What you are asked to do:
Transcribe exactly, leaving out pictures, the lines from the one that holds "Binder Glu31 to" through the end of the data below, including both end lines and no others.

Data for this exercise:
----
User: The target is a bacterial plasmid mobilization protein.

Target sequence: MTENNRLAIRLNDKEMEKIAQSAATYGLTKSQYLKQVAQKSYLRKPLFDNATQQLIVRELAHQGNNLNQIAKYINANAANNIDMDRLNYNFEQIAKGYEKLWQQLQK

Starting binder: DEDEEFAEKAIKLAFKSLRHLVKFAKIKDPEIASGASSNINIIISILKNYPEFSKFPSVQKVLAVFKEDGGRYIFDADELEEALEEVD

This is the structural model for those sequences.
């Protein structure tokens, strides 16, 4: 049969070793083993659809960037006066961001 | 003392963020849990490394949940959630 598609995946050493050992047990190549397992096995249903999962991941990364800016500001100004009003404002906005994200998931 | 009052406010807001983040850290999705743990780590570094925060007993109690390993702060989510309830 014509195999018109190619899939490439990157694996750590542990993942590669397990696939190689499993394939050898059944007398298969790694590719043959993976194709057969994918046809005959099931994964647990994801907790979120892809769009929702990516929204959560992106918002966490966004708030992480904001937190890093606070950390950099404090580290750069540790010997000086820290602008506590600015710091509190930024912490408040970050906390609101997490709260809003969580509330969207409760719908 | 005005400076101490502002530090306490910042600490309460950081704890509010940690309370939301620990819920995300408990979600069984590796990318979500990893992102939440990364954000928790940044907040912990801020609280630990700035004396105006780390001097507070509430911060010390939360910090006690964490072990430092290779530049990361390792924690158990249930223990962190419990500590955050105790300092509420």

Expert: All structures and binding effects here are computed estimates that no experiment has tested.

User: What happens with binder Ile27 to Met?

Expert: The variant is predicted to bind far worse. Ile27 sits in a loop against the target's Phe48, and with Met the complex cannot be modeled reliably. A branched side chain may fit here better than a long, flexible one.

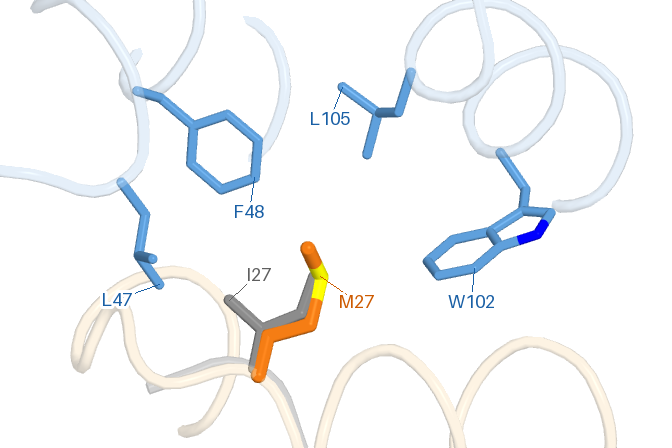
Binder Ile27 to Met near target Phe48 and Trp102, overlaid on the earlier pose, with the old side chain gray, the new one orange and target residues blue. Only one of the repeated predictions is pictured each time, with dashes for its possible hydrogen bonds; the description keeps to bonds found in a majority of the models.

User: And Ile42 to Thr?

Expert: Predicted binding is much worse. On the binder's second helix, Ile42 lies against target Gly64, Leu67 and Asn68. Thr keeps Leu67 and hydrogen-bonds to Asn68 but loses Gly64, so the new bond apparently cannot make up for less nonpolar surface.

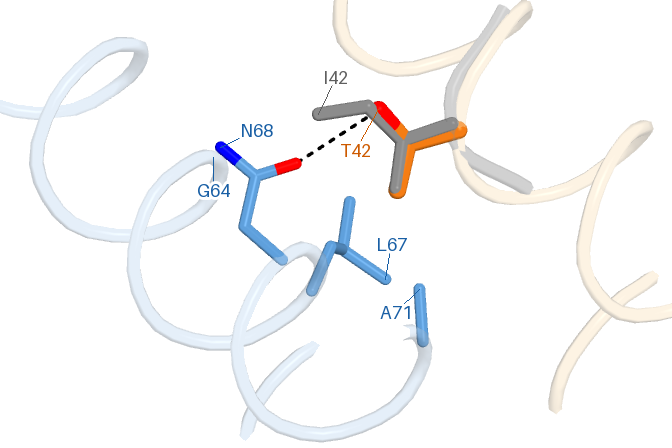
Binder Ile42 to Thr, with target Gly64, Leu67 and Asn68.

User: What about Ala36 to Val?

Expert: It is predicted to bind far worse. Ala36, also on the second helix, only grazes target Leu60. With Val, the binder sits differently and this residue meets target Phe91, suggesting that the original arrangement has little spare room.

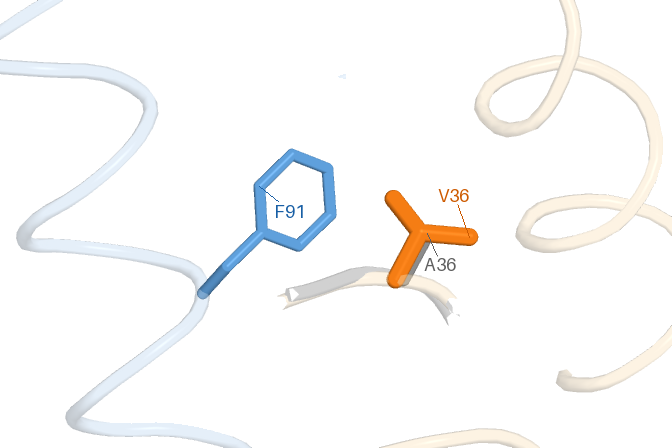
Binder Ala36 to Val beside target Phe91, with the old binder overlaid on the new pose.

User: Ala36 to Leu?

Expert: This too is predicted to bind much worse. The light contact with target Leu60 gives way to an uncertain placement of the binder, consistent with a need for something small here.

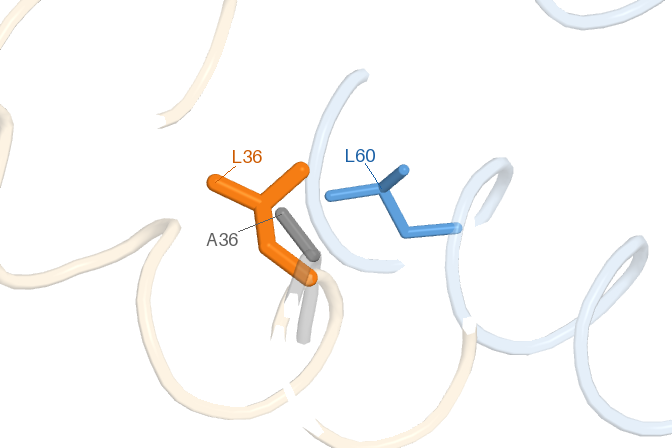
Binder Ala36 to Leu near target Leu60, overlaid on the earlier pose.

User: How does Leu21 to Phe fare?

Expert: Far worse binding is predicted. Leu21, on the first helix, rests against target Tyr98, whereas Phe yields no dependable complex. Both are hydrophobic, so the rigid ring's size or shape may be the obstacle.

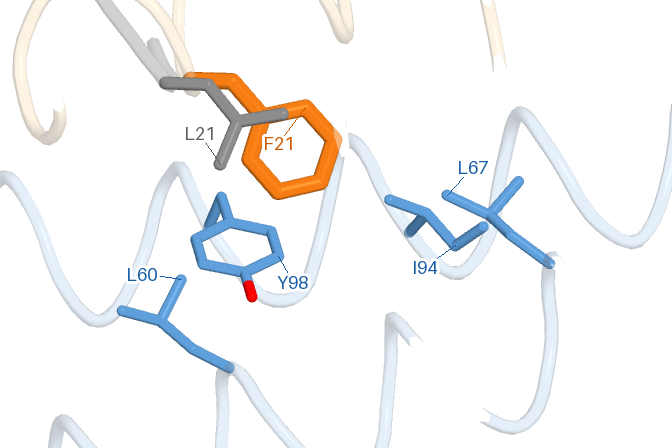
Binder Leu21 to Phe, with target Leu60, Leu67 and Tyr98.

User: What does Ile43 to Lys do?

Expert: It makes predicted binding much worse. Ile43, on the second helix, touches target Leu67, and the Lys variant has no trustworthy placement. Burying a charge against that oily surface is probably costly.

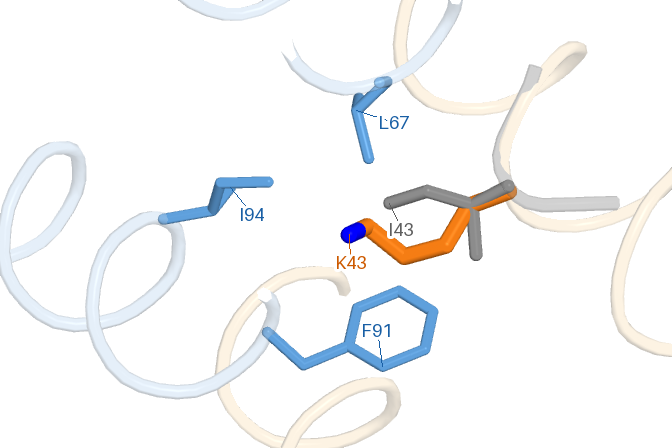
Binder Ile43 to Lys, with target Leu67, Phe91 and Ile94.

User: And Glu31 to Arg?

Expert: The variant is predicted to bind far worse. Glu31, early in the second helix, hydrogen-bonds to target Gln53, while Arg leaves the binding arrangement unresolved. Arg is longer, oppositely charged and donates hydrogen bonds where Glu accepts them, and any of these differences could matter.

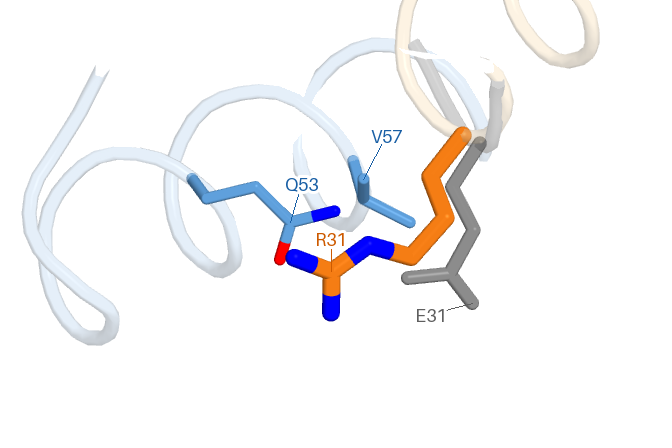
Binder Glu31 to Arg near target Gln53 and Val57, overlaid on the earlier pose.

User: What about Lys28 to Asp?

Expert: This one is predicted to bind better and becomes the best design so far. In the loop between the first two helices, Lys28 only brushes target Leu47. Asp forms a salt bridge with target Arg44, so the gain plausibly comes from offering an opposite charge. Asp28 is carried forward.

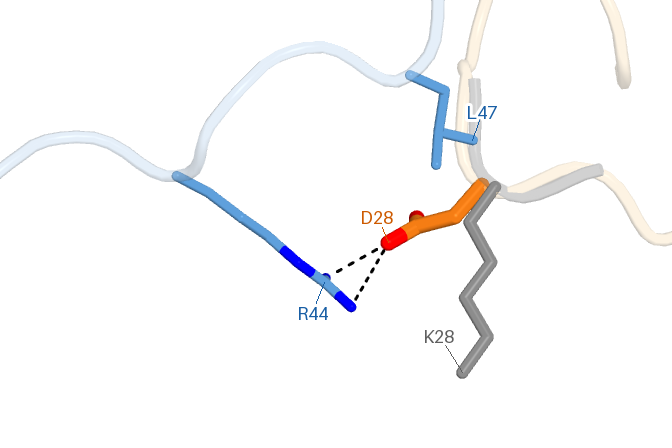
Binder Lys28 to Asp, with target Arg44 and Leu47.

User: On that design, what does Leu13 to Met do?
----
Task solution:
Binder Glu31 to Arg near target Gln53 and Val57, overlaid on the earlier pose.

User: What about Lys28 to Asp?

Expert: This one is predicted to bind better and becomes the best design so far. In the loop between the first two helices, Lys28 only brushes target Leu47. Asp forms a salt bridge with target Arg44, so the gain plausibly comes from offering an opposite charge. Asp28 is carried forward.

Binder Lys28 to Asp, with target Arg44 and Leu47.

User: On that design, what does Leu13 to Met do?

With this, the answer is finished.